= Your goal =
Would you return the data below exactly as it stands, with every picture left out?

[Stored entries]

______________________________

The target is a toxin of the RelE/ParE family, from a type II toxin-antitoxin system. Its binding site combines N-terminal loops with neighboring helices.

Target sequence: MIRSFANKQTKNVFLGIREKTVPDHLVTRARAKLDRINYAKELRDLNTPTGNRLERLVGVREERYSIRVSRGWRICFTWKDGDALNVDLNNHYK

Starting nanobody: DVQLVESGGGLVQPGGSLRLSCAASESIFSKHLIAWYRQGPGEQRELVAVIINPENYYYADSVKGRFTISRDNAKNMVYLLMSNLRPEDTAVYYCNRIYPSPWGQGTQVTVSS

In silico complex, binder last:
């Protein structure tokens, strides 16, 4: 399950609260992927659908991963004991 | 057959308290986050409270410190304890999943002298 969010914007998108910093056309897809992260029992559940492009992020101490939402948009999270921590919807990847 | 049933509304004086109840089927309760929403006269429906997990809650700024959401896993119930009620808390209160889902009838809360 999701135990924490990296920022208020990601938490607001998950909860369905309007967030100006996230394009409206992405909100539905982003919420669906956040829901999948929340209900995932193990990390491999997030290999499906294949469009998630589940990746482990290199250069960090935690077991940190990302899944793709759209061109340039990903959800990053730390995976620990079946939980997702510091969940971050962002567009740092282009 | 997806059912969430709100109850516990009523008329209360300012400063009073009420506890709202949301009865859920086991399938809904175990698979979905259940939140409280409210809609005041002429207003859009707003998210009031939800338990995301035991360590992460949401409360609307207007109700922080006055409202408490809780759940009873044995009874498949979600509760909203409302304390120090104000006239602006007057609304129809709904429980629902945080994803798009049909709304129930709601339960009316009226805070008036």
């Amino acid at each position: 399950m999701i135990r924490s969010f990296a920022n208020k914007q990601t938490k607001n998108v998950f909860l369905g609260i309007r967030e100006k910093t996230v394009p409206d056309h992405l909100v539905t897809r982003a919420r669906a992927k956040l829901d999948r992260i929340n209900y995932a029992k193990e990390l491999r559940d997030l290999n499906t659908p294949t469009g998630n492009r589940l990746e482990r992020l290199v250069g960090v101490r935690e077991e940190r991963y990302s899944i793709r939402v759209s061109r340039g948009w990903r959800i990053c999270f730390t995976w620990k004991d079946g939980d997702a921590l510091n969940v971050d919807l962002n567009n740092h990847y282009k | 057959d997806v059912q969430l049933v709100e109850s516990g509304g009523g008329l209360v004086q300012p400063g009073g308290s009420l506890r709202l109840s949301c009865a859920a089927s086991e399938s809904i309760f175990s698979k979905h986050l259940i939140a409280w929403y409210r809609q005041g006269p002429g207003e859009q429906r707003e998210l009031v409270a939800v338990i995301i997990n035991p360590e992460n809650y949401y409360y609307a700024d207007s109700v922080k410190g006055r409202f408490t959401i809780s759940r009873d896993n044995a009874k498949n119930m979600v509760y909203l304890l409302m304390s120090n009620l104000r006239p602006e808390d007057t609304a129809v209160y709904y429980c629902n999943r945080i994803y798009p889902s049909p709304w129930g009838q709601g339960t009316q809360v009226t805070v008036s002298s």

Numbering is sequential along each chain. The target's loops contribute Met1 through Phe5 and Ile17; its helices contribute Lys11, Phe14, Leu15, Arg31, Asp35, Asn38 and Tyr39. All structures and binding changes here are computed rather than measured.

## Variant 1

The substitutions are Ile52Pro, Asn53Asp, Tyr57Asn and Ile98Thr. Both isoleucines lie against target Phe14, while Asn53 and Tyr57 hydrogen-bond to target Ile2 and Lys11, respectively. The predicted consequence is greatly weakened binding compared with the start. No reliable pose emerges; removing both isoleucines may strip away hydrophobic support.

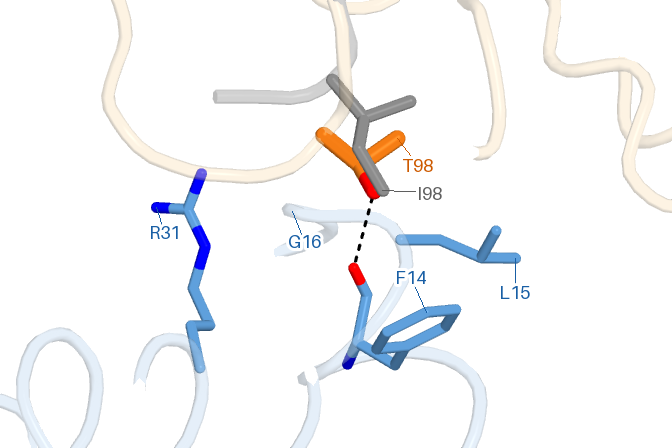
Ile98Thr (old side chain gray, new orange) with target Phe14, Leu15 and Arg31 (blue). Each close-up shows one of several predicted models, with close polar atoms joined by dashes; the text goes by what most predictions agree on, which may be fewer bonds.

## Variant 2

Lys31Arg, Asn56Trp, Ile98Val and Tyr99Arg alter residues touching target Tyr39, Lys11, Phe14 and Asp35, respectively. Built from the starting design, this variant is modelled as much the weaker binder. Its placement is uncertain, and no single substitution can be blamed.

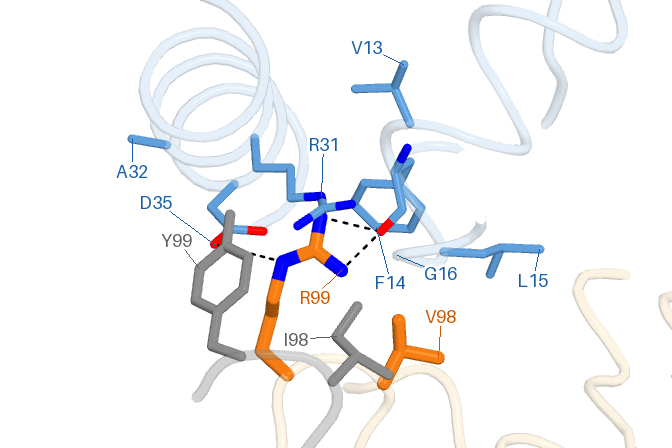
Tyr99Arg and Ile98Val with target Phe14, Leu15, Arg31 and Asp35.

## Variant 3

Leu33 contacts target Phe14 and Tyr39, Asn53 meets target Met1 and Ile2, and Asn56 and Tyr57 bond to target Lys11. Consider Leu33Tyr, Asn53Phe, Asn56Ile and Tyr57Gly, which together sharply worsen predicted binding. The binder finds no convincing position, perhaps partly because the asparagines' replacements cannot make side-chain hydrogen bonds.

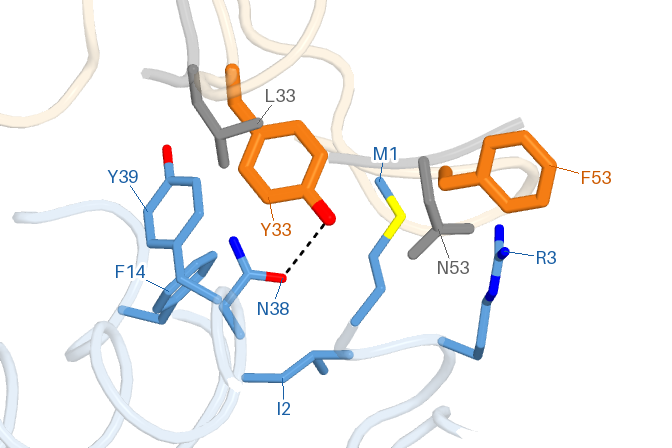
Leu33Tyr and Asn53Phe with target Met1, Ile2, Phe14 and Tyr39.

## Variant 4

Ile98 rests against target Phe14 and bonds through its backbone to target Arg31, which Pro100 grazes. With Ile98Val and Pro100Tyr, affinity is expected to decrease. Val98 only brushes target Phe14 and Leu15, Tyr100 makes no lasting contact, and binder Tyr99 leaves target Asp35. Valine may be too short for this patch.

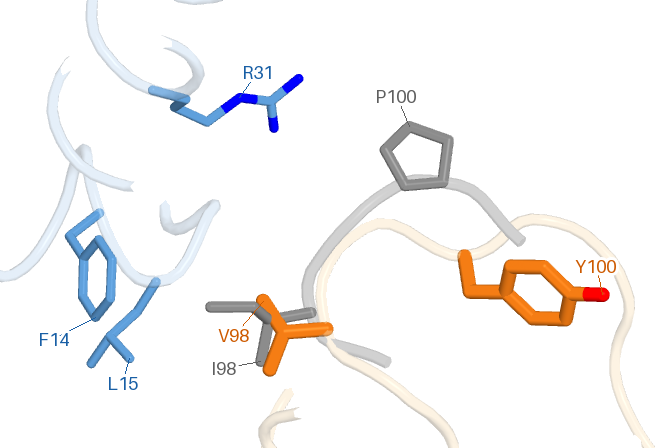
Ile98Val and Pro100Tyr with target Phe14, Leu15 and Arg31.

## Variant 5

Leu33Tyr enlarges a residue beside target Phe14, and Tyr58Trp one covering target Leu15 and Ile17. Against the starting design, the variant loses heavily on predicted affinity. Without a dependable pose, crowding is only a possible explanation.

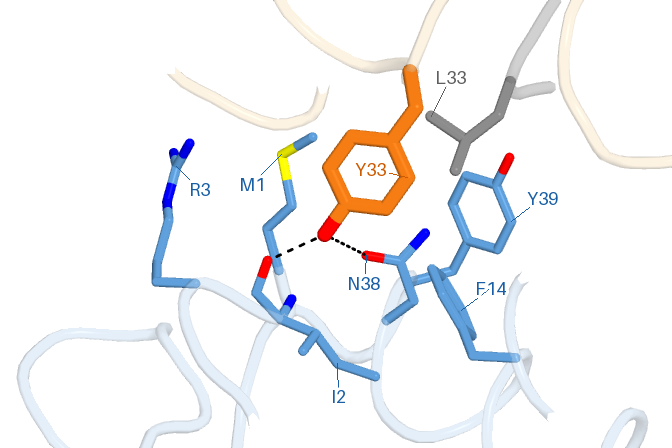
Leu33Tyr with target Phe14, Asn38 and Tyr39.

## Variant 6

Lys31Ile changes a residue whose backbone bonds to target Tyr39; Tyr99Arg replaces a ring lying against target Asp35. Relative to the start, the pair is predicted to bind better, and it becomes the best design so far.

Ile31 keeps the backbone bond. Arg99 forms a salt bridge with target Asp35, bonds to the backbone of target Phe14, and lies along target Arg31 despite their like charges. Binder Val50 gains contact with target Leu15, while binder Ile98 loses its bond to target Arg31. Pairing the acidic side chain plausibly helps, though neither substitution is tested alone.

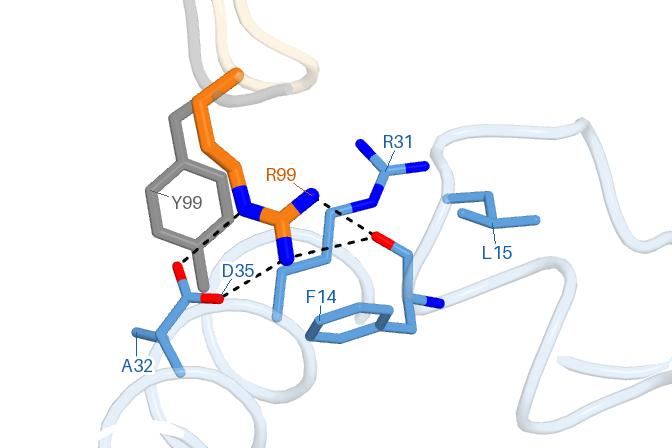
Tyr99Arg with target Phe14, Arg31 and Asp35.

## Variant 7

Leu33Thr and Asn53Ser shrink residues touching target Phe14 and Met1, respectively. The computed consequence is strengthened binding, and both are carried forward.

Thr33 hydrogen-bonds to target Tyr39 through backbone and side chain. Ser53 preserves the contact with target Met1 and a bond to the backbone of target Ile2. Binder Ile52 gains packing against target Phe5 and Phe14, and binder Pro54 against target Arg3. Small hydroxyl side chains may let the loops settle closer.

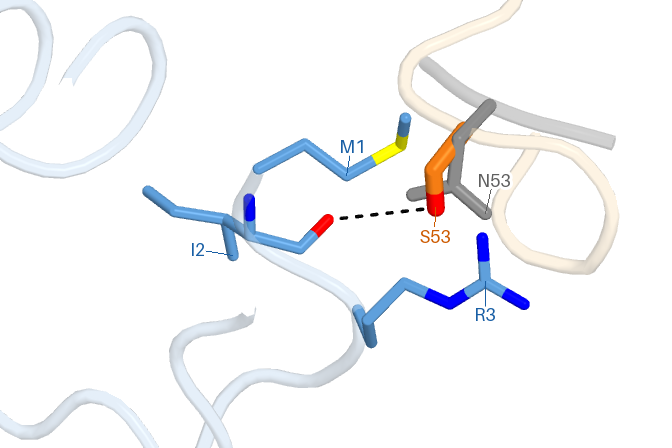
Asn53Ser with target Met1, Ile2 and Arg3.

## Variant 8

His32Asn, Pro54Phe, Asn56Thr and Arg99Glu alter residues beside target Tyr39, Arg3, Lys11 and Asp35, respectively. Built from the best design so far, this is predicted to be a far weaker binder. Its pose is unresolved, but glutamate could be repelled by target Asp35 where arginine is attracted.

______________________________

= Solution =
The target is a toxin of the RelE/ParE family, from a type II toxin-antitoxin system. Its binding site combines N-terminal loops with neighboring helices.

Target sequence: MIRSFANKQTKNVFLGIREKTVPDHLVTRARAKLDRINYAKELRDLNTPTGNRLERLVGVREERYSIRVSRGWRICFTWKDGDALNVDLNNHYK

Starting nanobody: DVQLVESGGGLVQPGGSLRLSCAASESIFSKHLIAWYRQGPGEQRELVAVIINPENYYYADSVKGRFTISRDNAKNMVYLLMSNLRPEDTAVYYCNRIYPSPWGQGTQVTVSS

In silico complex, binder last:
């Protein structure tokens, strides 16, 4: 399950609260992927659908991963004991 | 057959308290986050409270410190304890999943002298 969010914007998108910093056309897809992260029992559940492009992020101490939402948009999270921590919807990847 | 049933509304004086109840089927309760929403006269429906997990809650700024959401896993119930009620808390209160889902009838809360 999701135990924490990296920022208020990601938490607001998950909860369905309007967030100006996230394009409206992405909100539905982003919420669906956040829901999948929340209900995932193990990390491999997030290999499906294949469009998630589940990746482990290199250069960090935690077991940190990302899944793709759209061109340039990903959800990053730390995976620990079946939980997702510091969940971050962002567009740092282009 | 997806059912969430709100109850516990009523008329209360300012400063009073009420506890709202949301009865859920086991399938809904175990698979979905259940939140409280409210809609005041002429207003859009707003998210009031939800338990995301035991360590992460949401409360609307207007109700922080006055409202408490809780759940009873044995009874498949979600509760909203409302304390120090104000006239602006007057609304129809709904429980629902945080994803798009049909709304129930709601339960009316009226805070008036």
């Amino acid at each position: 399950m999701i135990r924490s969010f990296a920022n208020k914007q990601t938490k607001n998108v998950f909860l369905g609260i309007r967030e100006k910093t996230v394009p409206d056309h992405l909100v539905t897809r982003a919420r669906a992927k956040l829901d999948r992260i929340n209900y995932a029992k193990e990390l491999r559940d997030l290999n499906t659908p294949t469009g998630n492009r589940l990746e482990r992020l290199v250069g960090v101490r935690e077991e940190r991963y990302s899944i793709r939402v759209s061109r340039g948009w990903r959800i990053c999270f730390t995976w620990k004991d079946g939980d997702a921590l510091n969940v971050d919807l962002n567009n740092h990847y282009k | 057959d997806v059912q969430l049933v709100e109850s516990g509304g009523g008329l209360v004086q300012p400063g009073g308290s009420l506890r709202l109840s949301c009865a859920a089927s086991e399938s809904i309760f175990s698979k979905h986050l259940i939140a409280w929403y409210r809609q005041g006269p002429g207003e859009q429906r707003e998210l009031v409270a939800v338990i995301i997990n035991p360590e992460n809650y949401y409360y609307a700024d207007s109700v922080k410190g006055r409202f408490t959401i809780s759940r009873d896993n044995a009874k498949n119930m979600v509760y909203l304890l409302m304390s120090n009620l104000r006239p602006e808390d007057t609304a129809v209160y709904y429980c629902n999943r945080i994803y798009p889902s049909p709304w129930g009838q709601g339960t009316q809360v009226t805070v008036s002298s």

Numbering is sequential along each chain. The target's loops contribute Met1 through Phe5 and Ile17; its helices contribute Lys11, Phe14, Leu15, Arg31, Asp35, Asn38 and Tyr39. All structures and binding changes here are computed rather than measured.

## Variant 1

The substitutions are Ile52Pro, Asn53Asp, Tyr57Asn and Ile98Thr. Both isoleucines lie against target Phe14, while Asn53 and Tyr57 hydrogen-bond to target Ile2 and Lys11, respectively. The predicted consequence is greatly weakened binding compared with the start. No reliable pose emerges; removing both isoleucines may strip away hydrophobic support.

Ile98Thr (old side chain gray, new orange) with target Phe14, Leu15 and Arg31 (blue). Each close-up shows one of several predicted models, with close polar atoms joined by dashes; the text goes by what most predictions agree on, which may be fewer bonds.

## Variant 2

Lys31Arg, Asn56Trp, Ile98Val and Tyr99Arg alter residues touching target Tyr39, Lys11, Phe14 and Asp35, respectively. Built from the starting design, this variant is modelled as much the weaker binder. Its placement is uncertain, and no single substitution can be blamed.

Tyr99Arg and Ile98Val with target Phe14, Leu15, Arg31 and Asp35.

## Variant 3

Leu33 contacts target Phe14 and Tyr39, Asn53 meets target Met1 and Ile2, and Asn56 and Tyr57 bond to target Lys11. Consider Leu33Tyr, Asn53Phe, Asn56Ile and Tyr57Gly, which together sharply worsen predicted binding. The binder finds no convincing position, perhaps partly because the asparagines' replacements cannot make side-chain hydrogen bonds.

Leu33Tyr and Asn53Phe with target Met1, Ile2, Phe14 and Tyr39.

## Variant 4

Ile98 rests against target Phe14 and bonds through its backbone to target Arg31, which Pro100 grazes. With Ile98Val and Pro100Tyr, affinity is expected to decrease. Val98 only brushes target Phe14 and Leu15, Tyr100 makes no lasting contact, and binder Tyr99 leaves target Asp35. Valine may be too short for this patch.

Ile98Val and Pro100Tyr with target Phe14, Leu15 and Arg31.

## Variant 5

Leu33Tyr enlarges a residue beside target Phe14, and Tyr58Trp one covering target Leu15 and Ile17. Against the starting design, the variant loses heavily on predicted affinity. Without a dependable pose, crowding is only a possible explanation.

Leu33Tyr with target Phe14, Asn38 and Tyr39.

## Variant 6

Lys31Ile changes a residue whose backbone bonds to target Tyr39; Tyr99Arg replaces a ring lying against target Asp35. Relative to the start, the pair is predicted to bind better, and it becomes the best design so far.

Ile31 keeps the backbone bond. Arg99 forms a salt bridge with target Asp35, bonds to the backbone of target Phe14, and lies along target Arg31 despite their like charges. Binder Val50 gains contact with target Leu15, while binder Ile98 loses its bond to target Arg31. Pairing the acidic side chain plausibly helps, though neither substitution is tested alone.

Tyr99Arg with target Phe14, Arg31 and Asp35.

## Variant 7

Leu33Thr and Asn53Ser shrink residues touching target Phe14 and Met1, respectively. The computed consequence is strengthened binding, and both are carried forward.

Thr33 hydrogen-bonds to target Tyr39 through backbone and side chain. Ser53 preserves the contact with target Met1 and a bond to the backbone of target Ile2. Binder Ile52 gains packing against target Phe5 and Phe14, and binder Pro54 against target Arg3. Small hydroxyl side chains may let the loops settle closer.

Asn53Ser with target Met1, Ile2 and Arg3.

## Variant 8

His32Asn, Pro54Phe, Asn56Thr and Arg99Glu alter residues beside target Tyr39, Arg3, Lys11 and Asp35, respectively. Built from the best design so far, this is predicted to be a far weaker binder. Its pose is unresolved, but glutamate could be repelled by target Asp35 where arginine is attracted.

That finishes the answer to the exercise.